The question is whether, or, how to solve it within numpy,
When
data.shape is (T,N)
and
c.shape is (T,K)
and each element of c is an int between 0 and N-1 inclusive, that is,
each element of c is intended to refer to a column number from data.
The goal is to obtain out where
out.shape = (T,K)
And for each i in 0..(T-1)
the row out[i] = [ data[i, c[i,0]] , ... , data[i, c[i,K-1]] ]
Concrete example:
data = np.array([\
[ 0, 1, 2],\
[ 3, 4, 5],\
[ 6, 7, 8],\
[ 9, 10, 11],\
[12, 13, 14]])
c = np.array([
[0, 2],\
[1, 2],\
[0, 0],\
[1, 1],\
[2, 2]])
out should be out = [[0, 2], [4, 5], [6, 6], [10, 10], [14, 14]]
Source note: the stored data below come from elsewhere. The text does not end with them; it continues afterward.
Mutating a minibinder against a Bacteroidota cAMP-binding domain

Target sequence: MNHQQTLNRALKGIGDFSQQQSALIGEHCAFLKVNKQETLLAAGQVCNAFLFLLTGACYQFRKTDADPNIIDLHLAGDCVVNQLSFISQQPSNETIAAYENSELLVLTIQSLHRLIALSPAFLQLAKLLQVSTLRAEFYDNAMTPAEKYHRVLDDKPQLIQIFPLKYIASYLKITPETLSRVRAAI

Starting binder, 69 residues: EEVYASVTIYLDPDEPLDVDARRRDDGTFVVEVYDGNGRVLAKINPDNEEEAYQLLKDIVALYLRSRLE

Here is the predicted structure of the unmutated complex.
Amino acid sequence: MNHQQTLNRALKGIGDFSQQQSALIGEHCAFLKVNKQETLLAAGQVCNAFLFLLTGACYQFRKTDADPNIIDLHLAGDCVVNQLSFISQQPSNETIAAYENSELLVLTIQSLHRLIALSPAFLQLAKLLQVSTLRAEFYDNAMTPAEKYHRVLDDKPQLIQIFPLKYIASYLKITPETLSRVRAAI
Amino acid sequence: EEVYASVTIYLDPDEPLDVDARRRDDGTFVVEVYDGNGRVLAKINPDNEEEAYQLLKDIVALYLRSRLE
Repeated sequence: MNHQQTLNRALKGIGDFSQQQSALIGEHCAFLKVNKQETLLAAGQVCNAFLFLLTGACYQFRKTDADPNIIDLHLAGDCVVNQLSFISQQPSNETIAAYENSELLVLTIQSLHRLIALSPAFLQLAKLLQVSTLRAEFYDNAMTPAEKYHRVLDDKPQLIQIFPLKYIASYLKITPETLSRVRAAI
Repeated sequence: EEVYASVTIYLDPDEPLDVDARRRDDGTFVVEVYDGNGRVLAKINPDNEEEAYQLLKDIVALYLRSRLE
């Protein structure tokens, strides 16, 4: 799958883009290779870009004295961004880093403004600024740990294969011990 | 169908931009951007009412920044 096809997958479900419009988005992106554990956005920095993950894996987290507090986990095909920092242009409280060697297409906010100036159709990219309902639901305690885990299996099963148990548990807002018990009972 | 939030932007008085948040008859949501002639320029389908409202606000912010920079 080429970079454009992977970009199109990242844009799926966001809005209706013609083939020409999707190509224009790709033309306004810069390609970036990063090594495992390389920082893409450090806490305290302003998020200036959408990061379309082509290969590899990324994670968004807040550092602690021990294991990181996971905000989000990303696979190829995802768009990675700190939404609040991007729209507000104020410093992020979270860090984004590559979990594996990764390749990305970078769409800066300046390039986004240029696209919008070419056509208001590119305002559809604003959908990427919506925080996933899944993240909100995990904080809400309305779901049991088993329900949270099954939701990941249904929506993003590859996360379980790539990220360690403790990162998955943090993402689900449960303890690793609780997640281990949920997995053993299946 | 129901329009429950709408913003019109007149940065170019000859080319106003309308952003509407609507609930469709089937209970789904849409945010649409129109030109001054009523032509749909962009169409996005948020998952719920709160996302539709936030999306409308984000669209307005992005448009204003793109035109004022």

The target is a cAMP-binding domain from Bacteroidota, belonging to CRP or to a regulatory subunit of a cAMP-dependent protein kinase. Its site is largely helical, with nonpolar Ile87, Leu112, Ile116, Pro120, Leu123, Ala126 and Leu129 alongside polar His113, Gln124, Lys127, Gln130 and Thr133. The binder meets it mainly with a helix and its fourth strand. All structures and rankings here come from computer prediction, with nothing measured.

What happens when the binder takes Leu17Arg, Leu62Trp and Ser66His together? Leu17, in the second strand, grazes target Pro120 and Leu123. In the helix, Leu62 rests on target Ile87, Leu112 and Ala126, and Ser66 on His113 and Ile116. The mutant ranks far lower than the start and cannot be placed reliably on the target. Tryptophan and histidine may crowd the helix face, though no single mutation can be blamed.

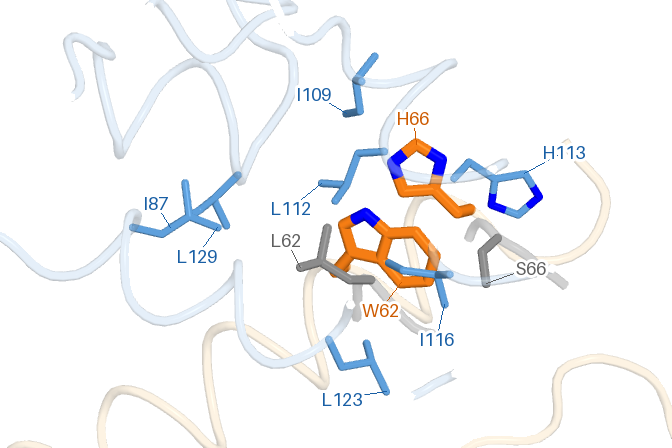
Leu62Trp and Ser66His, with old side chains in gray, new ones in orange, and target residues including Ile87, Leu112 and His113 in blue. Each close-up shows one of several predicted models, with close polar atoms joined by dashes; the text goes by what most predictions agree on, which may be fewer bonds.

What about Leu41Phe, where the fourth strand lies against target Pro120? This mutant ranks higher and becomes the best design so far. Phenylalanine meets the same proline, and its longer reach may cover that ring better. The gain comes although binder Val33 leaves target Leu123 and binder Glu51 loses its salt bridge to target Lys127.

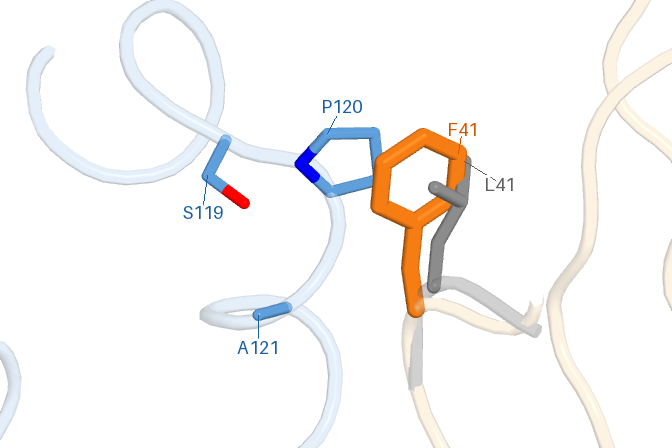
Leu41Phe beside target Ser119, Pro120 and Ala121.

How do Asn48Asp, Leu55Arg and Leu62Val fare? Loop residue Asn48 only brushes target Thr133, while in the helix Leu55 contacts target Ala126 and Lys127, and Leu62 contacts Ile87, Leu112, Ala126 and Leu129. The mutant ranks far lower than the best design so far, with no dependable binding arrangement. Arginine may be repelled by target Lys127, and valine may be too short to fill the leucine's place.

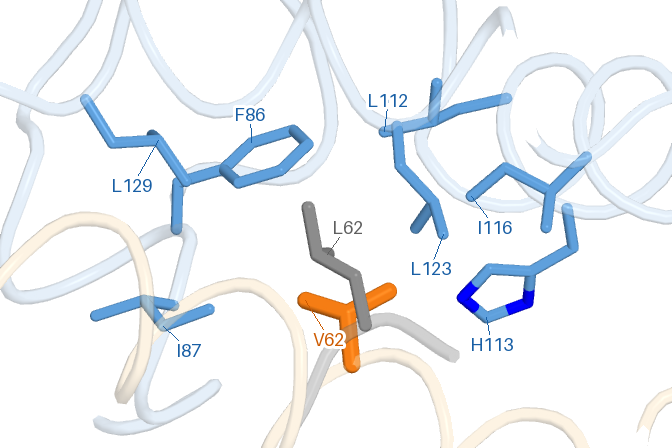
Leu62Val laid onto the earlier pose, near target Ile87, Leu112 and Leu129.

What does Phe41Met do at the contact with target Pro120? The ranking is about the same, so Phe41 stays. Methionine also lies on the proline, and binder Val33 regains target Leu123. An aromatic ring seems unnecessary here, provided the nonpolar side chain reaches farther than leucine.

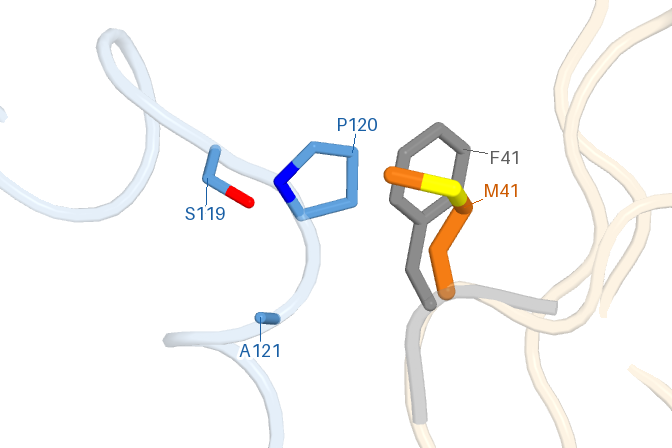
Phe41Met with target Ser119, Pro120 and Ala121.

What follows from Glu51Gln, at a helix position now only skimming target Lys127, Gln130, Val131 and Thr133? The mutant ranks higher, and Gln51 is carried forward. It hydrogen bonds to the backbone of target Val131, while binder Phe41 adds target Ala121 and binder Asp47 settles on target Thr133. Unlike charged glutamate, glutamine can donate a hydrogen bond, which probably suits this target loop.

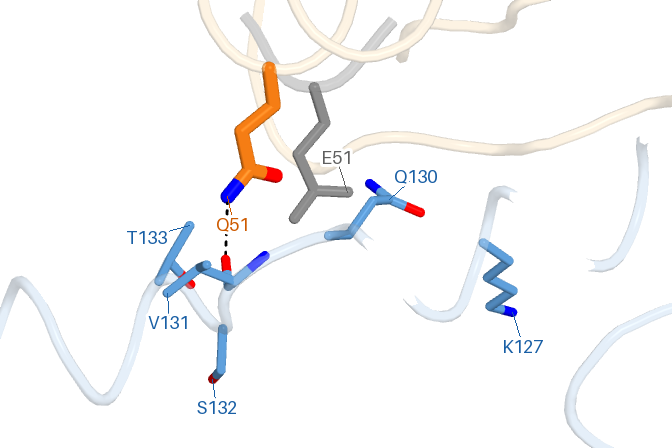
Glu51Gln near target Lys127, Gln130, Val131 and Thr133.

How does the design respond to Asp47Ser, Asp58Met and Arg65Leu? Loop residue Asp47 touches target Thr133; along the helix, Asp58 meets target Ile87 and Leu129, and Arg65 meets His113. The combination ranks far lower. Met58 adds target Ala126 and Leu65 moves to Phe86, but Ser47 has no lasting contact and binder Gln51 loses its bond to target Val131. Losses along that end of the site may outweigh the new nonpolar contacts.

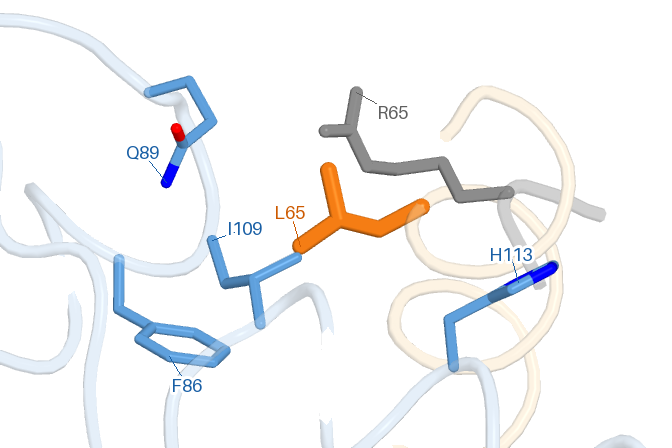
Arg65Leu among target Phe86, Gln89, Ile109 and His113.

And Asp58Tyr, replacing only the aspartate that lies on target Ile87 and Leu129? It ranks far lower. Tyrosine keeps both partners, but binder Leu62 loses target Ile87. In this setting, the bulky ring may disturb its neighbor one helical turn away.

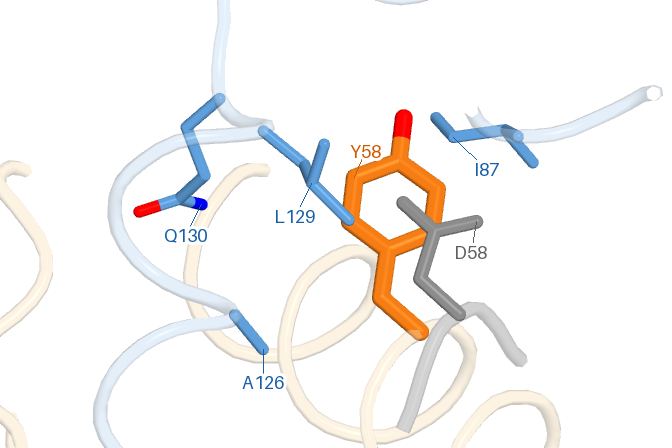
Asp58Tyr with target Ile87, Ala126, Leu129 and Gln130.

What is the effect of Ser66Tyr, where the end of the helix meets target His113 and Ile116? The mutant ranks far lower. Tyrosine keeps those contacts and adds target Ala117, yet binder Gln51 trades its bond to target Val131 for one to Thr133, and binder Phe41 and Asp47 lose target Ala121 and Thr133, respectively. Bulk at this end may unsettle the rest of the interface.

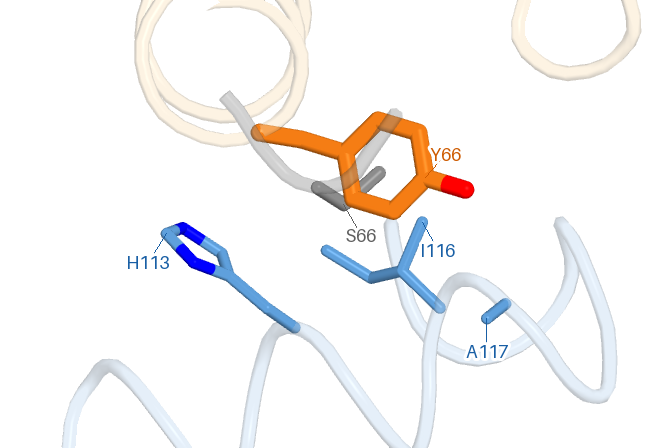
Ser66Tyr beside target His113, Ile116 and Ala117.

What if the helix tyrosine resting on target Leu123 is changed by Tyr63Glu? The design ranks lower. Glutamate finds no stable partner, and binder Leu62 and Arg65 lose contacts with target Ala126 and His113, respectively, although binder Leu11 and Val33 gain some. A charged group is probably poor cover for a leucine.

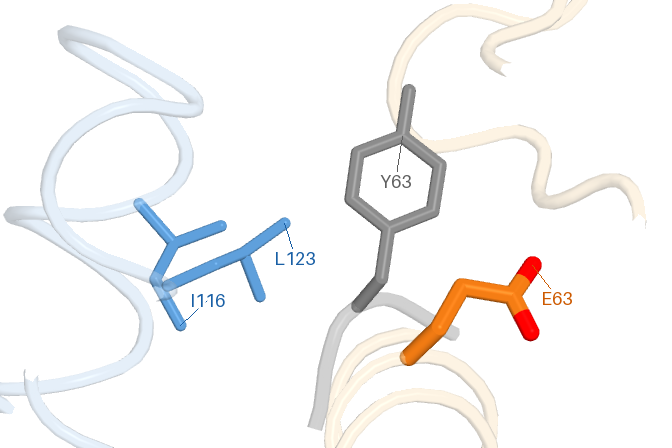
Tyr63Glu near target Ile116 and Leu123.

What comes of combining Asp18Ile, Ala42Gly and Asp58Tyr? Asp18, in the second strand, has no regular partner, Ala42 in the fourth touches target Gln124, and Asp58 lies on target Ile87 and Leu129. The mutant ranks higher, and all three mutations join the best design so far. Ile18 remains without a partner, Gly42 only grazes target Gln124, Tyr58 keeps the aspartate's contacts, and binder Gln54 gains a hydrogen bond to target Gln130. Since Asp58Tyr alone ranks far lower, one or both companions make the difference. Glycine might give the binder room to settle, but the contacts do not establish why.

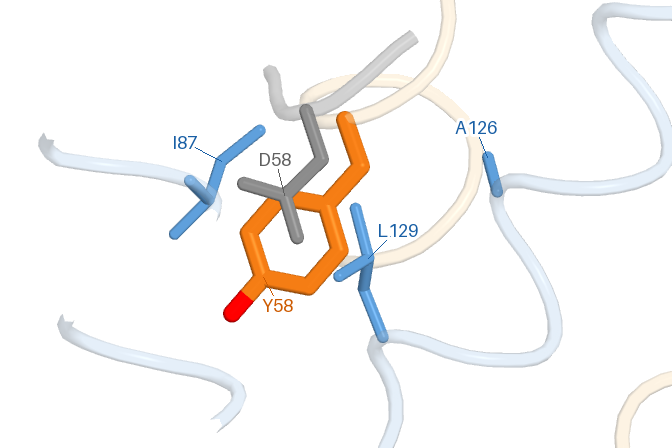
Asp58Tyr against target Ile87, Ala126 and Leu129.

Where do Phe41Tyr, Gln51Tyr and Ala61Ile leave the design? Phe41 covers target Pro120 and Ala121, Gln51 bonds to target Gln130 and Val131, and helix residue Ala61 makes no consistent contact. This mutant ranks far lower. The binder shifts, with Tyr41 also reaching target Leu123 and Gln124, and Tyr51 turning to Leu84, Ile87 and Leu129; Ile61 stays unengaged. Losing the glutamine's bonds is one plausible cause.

The first row of out is [0,2] because the columns chosen are given by c's row 0, they are 0 and 2, and data[0] at columns 0 and 2 are 0 and 2.
The second row of out is [4,5] because the columns chosen are given by c's row 1, they are 1 and 2, and data[1] at columns 1 and 2 is 4 and 5.
Numpy fancy indexing doesn't seem to solve this in an obvious way because indexing data with c (e.g. data[c], np.take(data,c,axis=1) ) always produces a 3 dimensional array.
A list comprehension can solve it:
out = [ [data[rowidx,i1],data[rowidx,i2]] for (rowidx, (i1,i2)) in enumerate(c) ]
if K is 2 I suppose this is marginally OK. If K is variable, this is not so good.
The list comprehension has to be rewritten for each value K, because it unrolls the columns picked out of data by each row of c. It also violates DRY.
Is there a solution based entirely in numpy?